__Required action__.
Skip the pictures. Output only the lines below starting at the line with "G54R and F52D" and ending at the line with "G54I near the", both ends included, exactly as they are.

-.-.-

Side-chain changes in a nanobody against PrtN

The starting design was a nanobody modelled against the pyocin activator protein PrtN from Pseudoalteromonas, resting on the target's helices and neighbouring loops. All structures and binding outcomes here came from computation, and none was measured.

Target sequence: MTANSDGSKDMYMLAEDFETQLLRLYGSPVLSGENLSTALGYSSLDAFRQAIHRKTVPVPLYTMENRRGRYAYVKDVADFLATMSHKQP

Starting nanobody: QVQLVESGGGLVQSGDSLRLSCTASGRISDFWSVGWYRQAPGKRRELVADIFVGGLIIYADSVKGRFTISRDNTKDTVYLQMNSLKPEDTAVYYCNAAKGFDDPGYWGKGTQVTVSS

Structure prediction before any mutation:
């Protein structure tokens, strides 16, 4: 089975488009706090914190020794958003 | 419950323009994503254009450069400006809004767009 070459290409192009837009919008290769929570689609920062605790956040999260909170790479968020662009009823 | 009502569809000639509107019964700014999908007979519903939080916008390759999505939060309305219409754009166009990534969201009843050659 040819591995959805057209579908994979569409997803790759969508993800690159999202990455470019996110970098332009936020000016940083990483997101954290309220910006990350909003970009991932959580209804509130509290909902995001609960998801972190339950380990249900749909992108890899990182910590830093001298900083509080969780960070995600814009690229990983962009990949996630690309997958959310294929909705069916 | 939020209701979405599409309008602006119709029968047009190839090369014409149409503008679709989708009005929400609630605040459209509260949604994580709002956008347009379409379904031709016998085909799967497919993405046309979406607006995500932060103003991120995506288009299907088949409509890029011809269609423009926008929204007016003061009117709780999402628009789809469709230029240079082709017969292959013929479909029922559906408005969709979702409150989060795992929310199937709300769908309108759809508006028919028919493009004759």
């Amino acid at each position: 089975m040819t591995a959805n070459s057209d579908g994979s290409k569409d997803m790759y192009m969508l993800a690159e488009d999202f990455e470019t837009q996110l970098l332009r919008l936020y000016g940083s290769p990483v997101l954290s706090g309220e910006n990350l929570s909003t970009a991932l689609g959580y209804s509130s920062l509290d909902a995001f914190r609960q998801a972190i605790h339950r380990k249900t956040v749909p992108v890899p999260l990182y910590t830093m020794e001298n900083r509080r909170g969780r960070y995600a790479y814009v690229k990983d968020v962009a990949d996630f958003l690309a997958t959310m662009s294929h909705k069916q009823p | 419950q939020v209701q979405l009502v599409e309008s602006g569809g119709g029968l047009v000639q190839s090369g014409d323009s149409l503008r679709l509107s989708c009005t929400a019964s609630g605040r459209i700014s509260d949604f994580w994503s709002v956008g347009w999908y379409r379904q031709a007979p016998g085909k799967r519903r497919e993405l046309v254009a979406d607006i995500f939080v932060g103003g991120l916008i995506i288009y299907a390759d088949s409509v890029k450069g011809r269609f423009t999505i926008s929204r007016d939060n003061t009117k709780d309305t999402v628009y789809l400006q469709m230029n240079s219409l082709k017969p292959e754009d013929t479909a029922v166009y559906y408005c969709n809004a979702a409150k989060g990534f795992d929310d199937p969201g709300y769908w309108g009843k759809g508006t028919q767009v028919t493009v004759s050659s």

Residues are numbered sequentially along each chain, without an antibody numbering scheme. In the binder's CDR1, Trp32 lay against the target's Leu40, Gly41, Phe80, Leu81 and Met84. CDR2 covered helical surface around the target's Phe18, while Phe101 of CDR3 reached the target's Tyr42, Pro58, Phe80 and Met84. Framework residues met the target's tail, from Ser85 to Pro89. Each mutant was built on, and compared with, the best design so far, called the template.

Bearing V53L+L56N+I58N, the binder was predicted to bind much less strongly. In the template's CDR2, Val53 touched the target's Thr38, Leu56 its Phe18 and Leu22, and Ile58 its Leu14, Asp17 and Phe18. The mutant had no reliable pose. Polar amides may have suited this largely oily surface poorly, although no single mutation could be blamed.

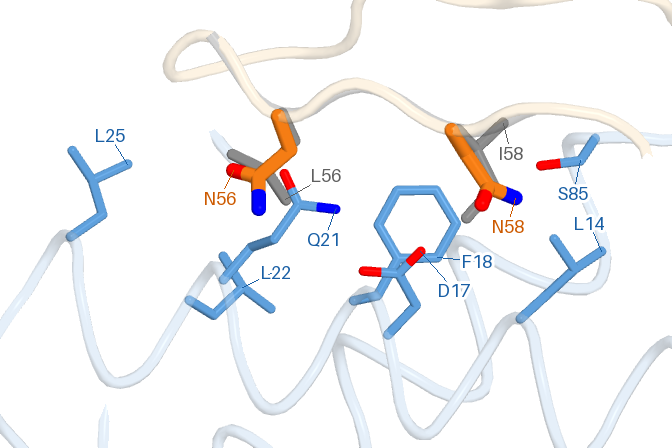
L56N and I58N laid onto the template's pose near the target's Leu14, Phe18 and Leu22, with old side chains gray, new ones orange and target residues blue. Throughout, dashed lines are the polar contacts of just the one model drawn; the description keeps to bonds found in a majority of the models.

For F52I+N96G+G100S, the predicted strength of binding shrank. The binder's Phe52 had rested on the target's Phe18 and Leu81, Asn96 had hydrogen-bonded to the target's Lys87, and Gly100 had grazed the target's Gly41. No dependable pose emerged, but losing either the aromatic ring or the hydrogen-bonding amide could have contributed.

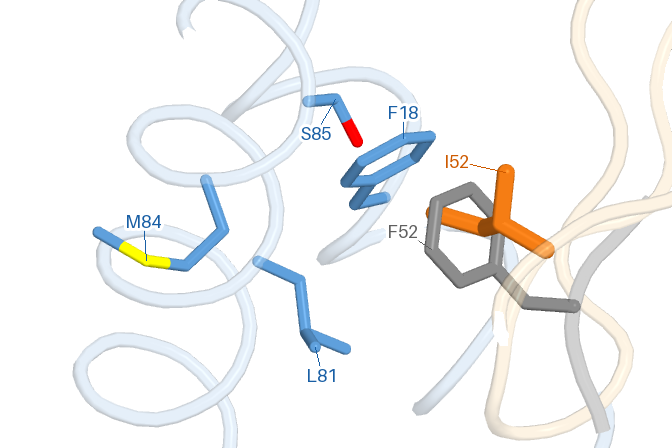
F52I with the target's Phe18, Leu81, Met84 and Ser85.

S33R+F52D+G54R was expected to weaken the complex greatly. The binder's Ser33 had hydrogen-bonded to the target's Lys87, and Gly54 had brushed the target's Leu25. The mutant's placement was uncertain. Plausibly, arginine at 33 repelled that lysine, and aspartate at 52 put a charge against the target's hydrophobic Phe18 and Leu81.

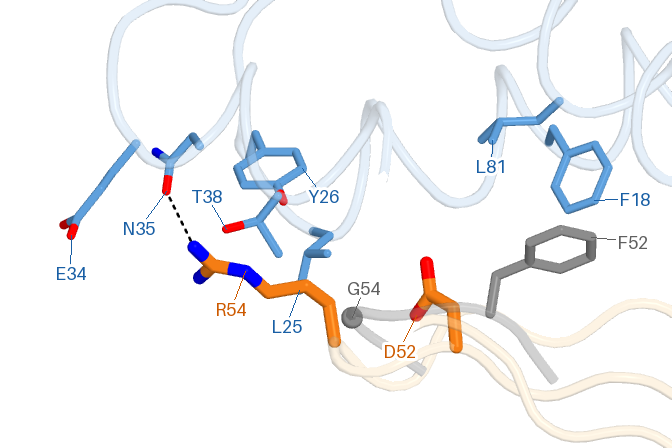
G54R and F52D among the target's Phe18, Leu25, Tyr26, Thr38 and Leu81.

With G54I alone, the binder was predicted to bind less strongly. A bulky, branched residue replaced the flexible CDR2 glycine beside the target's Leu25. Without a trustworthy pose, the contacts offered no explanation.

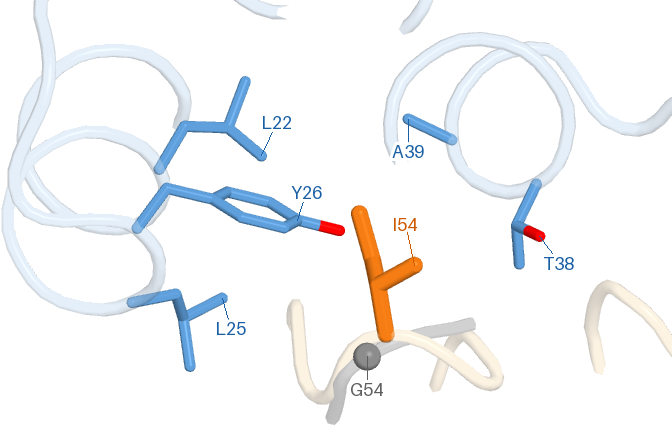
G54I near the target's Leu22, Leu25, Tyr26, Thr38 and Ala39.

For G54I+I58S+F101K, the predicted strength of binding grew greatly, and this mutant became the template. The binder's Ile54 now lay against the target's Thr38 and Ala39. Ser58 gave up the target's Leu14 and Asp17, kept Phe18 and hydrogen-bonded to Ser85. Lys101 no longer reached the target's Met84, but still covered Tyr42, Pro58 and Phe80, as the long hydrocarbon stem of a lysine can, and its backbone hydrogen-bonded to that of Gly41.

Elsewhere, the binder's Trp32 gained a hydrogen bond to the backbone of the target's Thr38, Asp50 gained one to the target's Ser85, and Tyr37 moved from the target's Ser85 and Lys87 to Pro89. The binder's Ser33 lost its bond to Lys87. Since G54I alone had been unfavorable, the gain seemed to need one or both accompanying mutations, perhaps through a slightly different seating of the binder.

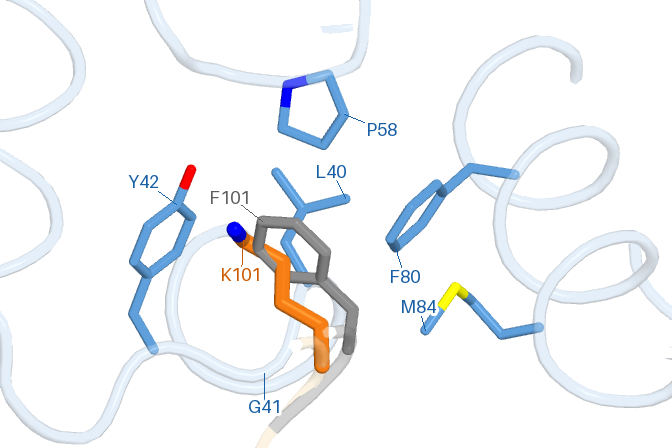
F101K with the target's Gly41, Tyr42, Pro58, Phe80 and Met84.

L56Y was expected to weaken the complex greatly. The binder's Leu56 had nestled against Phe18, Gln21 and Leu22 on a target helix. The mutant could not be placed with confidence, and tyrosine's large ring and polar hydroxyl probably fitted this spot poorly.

-.-.-

__Solution to this exercise__.
G54R and F52D among the target's Phe18, Leu25, Tyr26, Thr38 and Leu81.

With G54I alone, the binder was predicted to bind less strongly. A bulky, branched residue replaced the flexible CDR2 glycine beside the target's Leu25. Without a trustworthy pose, the contacts offered no explanation.

G54I near the target's Leu22, Leu25, Tyr26, Thr38 and Ala39.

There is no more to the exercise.